Some opponents to the monument expansion in the fishing industry say the seamounts aren't currently threatened because their nets don't reach down that far. Do you agree? (See "Conservationists Spar With Fishermen Over World's Largest Marine Monument.")
The organisms they are purse-seining over those seamounts live in the water above. They feed there and poop there, so they send carbon down to the seafloor. That material serves as food for the organisms that live on the seamounts.
It's important to remember how interconnected the ocean is. If you take tunas out a whole lot of things happen, because they are apex predators. We want to make sure there are some places that are as pristine as possible for as long as possible.

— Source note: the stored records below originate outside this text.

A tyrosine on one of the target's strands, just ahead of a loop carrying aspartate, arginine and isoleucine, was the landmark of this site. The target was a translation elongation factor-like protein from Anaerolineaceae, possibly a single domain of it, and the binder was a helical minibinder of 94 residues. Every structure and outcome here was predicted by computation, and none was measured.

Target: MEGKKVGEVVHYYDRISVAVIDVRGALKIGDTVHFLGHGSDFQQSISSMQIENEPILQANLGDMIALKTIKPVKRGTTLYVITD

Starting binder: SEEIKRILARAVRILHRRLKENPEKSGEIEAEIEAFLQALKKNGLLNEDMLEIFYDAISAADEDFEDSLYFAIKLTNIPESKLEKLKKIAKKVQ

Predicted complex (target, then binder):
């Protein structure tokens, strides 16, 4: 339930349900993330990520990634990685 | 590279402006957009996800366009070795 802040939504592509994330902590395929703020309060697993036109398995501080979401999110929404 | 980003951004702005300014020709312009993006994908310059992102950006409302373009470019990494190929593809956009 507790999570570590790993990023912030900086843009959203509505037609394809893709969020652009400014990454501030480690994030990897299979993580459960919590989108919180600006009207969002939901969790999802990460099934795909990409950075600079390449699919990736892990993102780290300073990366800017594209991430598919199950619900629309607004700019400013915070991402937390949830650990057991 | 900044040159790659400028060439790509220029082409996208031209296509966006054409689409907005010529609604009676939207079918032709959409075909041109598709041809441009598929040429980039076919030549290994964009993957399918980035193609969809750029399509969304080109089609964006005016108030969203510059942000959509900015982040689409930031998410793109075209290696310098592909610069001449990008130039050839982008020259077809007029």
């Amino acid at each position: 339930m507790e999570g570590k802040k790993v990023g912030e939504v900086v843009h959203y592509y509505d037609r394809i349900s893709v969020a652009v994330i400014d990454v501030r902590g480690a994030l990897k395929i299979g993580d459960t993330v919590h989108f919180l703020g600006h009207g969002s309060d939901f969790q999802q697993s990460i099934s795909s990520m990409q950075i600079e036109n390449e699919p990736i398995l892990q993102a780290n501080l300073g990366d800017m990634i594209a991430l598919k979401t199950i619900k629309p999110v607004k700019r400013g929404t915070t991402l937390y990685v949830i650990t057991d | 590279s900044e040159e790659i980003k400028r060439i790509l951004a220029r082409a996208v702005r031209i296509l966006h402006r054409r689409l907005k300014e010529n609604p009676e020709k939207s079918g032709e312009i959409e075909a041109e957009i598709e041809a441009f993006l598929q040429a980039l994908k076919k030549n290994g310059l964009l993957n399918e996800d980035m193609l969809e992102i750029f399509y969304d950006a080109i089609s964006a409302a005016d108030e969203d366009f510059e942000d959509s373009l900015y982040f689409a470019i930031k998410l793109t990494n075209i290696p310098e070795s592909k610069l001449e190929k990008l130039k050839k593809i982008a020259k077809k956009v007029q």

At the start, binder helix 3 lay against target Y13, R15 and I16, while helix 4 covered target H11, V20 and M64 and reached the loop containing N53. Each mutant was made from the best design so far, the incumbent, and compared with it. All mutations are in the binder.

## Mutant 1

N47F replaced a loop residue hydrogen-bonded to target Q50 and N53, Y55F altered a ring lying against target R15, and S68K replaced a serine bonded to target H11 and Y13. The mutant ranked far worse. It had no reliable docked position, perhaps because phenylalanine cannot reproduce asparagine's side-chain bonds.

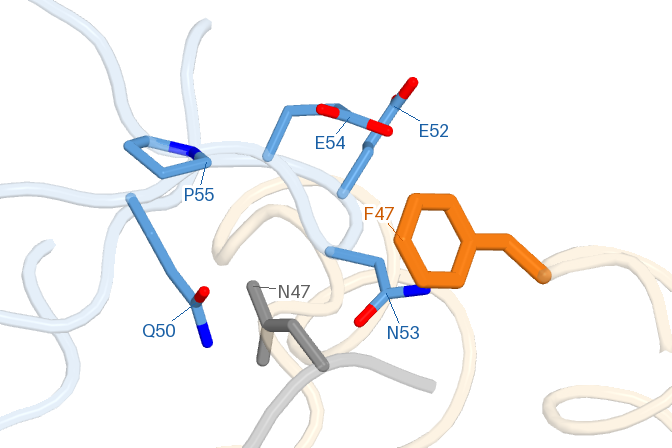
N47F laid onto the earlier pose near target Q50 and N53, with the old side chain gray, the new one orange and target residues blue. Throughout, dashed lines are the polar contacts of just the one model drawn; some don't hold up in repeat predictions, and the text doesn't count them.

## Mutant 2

Some opponents in the fishing industry say existing laws, such as the Marine Mammal Protection Act and the Endangered Species Act, sufficiently protect this area already. What do you think?
The reason they say existing laws are doing the job is because they don't want more conservation, but they're in denial. Science shows that we have to start using the most powerful tool we have, and that is no-take marine reserves in places like remote islands, where organisms have been vulnerable to human activities, including fishing.

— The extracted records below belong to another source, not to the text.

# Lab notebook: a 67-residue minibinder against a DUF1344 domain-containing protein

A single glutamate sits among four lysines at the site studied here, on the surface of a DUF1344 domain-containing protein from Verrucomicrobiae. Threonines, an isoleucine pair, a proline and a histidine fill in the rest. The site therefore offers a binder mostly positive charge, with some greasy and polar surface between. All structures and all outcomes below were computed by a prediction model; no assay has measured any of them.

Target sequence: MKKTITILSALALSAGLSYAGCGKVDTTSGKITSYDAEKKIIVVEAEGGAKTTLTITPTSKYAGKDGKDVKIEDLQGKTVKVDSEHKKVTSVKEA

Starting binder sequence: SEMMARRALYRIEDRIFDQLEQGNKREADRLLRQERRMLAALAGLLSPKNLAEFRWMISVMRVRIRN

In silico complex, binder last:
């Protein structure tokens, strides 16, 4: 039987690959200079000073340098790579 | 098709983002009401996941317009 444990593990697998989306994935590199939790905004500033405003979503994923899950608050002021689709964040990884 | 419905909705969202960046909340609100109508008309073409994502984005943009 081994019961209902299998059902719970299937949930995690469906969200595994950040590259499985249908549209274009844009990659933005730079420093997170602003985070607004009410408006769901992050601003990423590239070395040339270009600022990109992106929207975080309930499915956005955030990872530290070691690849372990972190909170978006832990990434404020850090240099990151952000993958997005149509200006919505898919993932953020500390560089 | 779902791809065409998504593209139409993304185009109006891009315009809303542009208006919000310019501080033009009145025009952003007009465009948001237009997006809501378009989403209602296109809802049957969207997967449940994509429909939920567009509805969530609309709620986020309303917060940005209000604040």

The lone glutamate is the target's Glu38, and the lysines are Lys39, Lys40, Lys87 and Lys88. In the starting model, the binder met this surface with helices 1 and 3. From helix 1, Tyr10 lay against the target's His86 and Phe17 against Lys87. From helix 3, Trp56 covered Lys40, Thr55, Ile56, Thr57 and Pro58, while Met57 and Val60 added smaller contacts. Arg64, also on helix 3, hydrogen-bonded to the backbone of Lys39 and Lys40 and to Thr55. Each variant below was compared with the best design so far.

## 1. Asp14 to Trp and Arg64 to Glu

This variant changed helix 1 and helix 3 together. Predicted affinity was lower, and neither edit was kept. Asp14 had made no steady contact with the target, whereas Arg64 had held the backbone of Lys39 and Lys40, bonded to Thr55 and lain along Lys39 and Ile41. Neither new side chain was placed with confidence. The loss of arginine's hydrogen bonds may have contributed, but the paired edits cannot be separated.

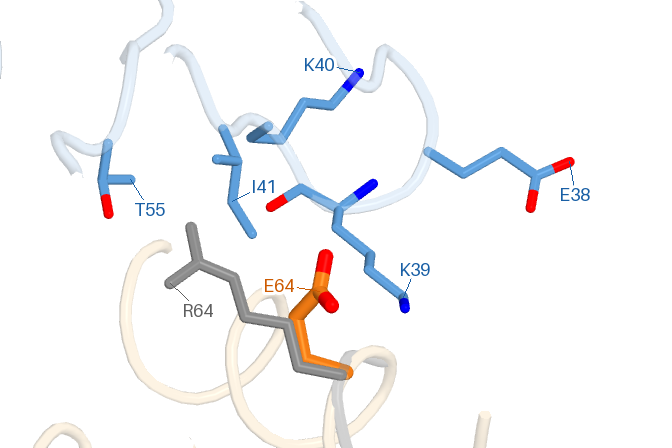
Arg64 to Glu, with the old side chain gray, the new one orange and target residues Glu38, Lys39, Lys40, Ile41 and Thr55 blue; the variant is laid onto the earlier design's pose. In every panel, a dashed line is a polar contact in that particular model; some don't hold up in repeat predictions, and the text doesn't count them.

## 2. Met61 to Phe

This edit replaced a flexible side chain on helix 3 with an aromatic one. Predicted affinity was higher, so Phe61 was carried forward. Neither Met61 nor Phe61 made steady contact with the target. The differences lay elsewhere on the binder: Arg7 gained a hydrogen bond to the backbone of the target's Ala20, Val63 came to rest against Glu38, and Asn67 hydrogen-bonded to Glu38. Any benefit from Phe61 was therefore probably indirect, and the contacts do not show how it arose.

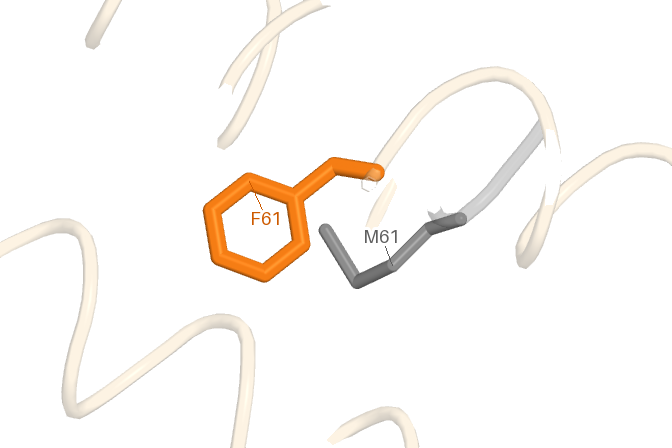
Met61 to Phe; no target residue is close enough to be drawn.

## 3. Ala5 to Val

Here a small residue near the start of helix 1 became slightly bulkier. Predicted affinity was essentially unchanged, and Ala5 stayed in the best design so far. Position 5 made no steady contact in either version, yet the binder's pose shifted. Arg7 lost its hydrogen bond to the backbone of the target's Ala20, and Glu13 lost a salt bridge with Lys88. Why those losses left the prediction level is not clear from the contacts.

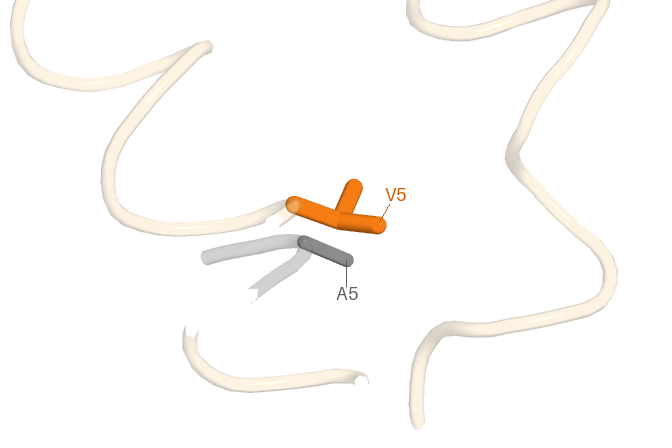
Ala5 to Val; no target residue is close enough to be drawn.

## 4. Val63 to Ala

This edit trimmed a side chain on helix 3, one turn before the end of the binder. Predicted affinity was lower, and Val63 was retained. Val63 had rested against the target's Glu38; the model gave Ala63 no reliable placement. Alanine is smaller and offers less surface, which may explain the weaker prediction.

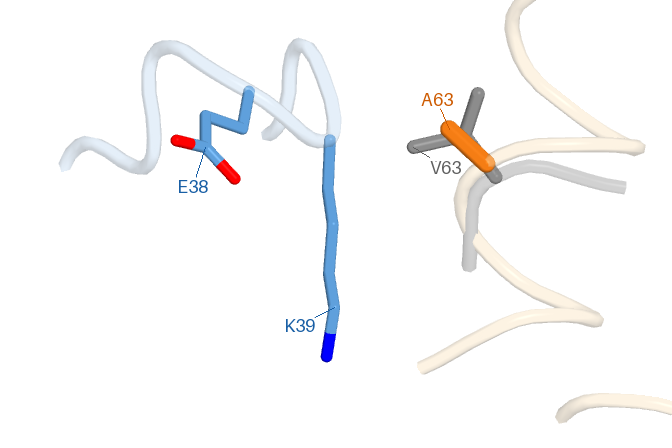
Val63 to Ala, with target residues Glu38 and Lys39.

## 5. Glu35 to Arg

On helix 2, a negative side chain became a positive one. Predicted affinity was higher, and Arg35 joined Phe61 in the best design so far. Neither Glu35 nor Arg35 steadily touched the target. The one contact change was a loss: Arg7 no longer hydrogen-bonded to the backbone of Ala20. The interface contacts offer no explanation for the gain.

Do you have a sense of the impact that the current monument has had since Bush created it in 2009?
Science has shown that within years of designation and enforcement, protected areas harbor more plentiful and more diverse ecosystems. Our [organization's] president, Lance Morgan, went to Johnston Atoll [in the monument] in 2010 and confirmed that.

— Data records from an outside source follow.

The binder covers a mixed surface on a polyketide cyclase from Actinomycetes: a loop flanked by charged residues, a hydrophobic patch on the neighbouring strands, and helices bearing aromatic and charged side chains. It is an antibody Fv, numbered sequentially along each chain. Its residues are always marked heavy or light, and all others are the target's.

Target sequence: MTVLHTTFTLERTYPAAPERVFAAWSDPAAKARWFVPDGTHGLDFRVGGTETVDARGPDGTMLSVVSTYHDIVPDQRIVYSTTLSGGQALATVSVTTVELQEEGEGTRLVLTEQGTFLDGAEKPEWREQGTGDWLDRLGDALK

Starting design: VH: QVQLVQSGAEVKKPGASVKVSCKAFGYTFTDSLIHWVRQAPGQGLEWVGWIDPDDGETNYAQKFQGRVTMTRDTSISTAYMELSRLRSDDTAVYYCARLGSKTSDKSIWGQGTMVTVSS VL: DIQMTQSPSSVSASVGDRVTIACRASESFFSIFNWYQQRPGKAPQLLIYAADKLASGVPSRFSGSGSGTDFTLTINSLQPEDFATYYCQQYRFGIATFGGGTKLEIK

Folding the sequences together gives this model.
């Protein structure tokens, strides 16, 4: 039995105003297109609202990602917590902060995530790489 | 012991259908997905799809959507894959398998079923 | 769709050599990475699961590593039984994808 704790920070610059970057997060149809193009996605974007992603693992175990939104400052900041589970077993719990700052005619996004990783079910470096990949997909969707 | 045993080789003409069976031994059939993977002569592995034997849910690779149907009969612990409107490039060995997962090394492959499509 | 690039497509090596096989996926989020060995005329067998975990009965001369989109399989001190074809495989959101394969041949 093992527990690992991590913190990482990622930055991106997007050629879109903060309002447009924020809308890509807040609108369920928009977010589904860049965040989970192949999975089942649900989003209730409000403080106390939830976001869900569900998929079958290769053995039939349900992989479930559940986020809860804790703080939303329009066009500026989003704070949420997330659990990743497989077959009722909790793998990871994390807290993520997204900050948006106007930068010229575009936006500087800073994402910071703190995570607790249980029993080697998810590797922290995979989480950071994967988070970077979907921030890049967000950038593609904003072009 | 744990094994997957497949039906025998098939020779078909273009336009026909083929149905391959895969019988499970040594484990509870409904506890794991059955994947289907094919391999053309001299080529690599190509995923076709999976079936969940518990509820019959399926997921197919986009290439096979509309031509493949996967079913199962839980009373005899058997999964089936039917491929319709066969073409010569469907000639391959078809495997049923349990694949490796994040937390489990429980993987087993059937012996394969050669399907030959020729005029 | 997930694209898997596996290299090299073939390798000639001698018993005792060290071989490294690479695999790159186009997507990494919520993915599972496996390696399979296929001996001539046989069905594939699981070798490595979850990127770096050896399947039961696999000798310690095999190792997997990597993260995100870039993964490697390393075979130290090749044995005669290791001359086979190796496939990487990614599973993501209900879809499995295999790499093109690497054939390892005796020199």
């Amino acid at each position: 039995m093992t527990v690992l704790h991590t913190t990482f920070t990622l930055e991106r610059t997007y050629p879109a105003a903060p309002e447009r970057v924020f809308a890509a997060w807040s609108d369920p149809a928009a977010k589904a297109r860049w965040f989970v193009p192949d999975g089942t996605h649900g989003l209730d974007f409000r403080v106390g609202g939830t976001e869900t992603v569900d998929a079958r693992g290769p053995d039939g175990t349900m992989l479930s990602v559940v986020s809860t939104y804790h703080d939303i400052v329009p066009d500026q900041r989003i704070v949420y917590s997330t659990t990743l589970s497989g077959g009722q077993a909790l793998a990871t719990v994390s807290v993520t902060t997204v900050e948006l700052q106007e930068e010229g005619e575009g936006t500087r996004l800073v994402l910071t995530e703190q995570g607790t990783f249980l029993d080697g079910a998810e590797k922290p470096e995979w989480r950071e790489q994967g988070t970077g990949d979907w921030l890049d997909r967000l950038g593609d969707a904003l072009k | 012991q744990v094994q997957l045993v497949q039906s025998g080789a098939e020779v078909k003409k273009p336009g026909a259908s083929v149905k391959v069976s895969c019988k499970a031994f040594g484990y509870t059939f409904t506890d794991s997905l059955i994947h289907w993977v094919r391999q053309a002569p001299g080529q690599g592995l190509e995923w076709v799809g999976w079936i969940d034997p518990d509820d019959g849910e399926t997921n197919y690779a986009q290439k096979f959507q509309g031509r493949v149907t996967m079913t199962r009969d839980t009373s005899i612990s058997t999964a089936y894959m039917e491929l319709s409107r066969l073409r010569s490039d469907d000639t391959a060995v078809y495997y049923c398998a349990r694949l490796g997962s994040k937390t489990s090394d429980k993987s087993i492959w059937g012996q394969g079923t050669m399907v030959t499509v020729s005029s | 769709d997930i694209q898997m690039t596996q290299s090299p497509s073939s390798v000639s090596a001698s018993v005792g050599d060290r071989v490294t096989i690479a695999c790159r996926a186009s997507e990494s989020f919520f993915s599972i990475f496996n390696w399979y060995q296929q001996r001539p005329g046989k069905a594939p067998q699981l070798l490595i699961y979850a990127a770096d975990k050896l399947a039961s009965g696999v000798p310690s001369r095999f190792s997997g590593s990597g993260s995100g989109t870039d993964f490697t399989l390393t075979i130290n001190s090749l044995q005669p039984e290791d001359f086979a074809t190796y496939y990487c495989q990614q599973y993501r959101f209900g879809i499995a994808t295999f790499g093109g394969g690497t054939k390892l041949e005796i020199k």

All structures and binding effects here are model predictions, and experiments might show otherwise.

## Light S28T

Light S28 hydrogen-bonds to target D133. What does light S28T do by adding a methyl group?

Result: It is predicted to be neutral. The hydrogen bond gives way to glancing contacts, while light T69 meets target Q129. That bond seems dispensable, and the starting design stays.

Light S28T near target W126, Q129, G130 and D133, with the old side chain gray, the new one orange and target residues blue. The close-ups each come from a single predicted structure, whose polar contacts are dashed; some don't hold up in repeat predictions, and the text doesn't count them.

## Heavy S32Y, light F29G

Do you think the expansion creates a precedent for other marine protection?
Obama is sending a message to world leaders that protecting the ocean is really important. We have to do this. There are places now that are pretty much unharmed, but that won't continue as fishing spreads, as ocean acidification spreads, and as people start mining the seafloor. We have to protect the places now, not only because of what is happening now, but also because of what is going to happen a hundred or two hundred years from now.
Teddy Roosevelt started designating national monuments in 1906; that's 108 years ago. Today, we thank him when we go to the Grand Canyon. Those actions seemed unnecessary at the time because there wasn't much of a risk then, but the risks got greater with time. I think a hundred years from now people will be praising Barack Obama for having the vision to protect the Pacific remote islands.
Will enforcing the expanded monument, which is a huge area, be a challenge?
Of course it's a challenge to enforce, but it will be much easier to enforce if we make it clear that people shouldn't be fishing within the boundaries of the monument. Kiribati is also working to improve protection of the Phoenix Islands, which are adjacent, so we'll get a twofer. That shows that nations can work together to conserve the diversity of life in waters under their jurisdiction. It sends a message to other countries—a very good message, I think.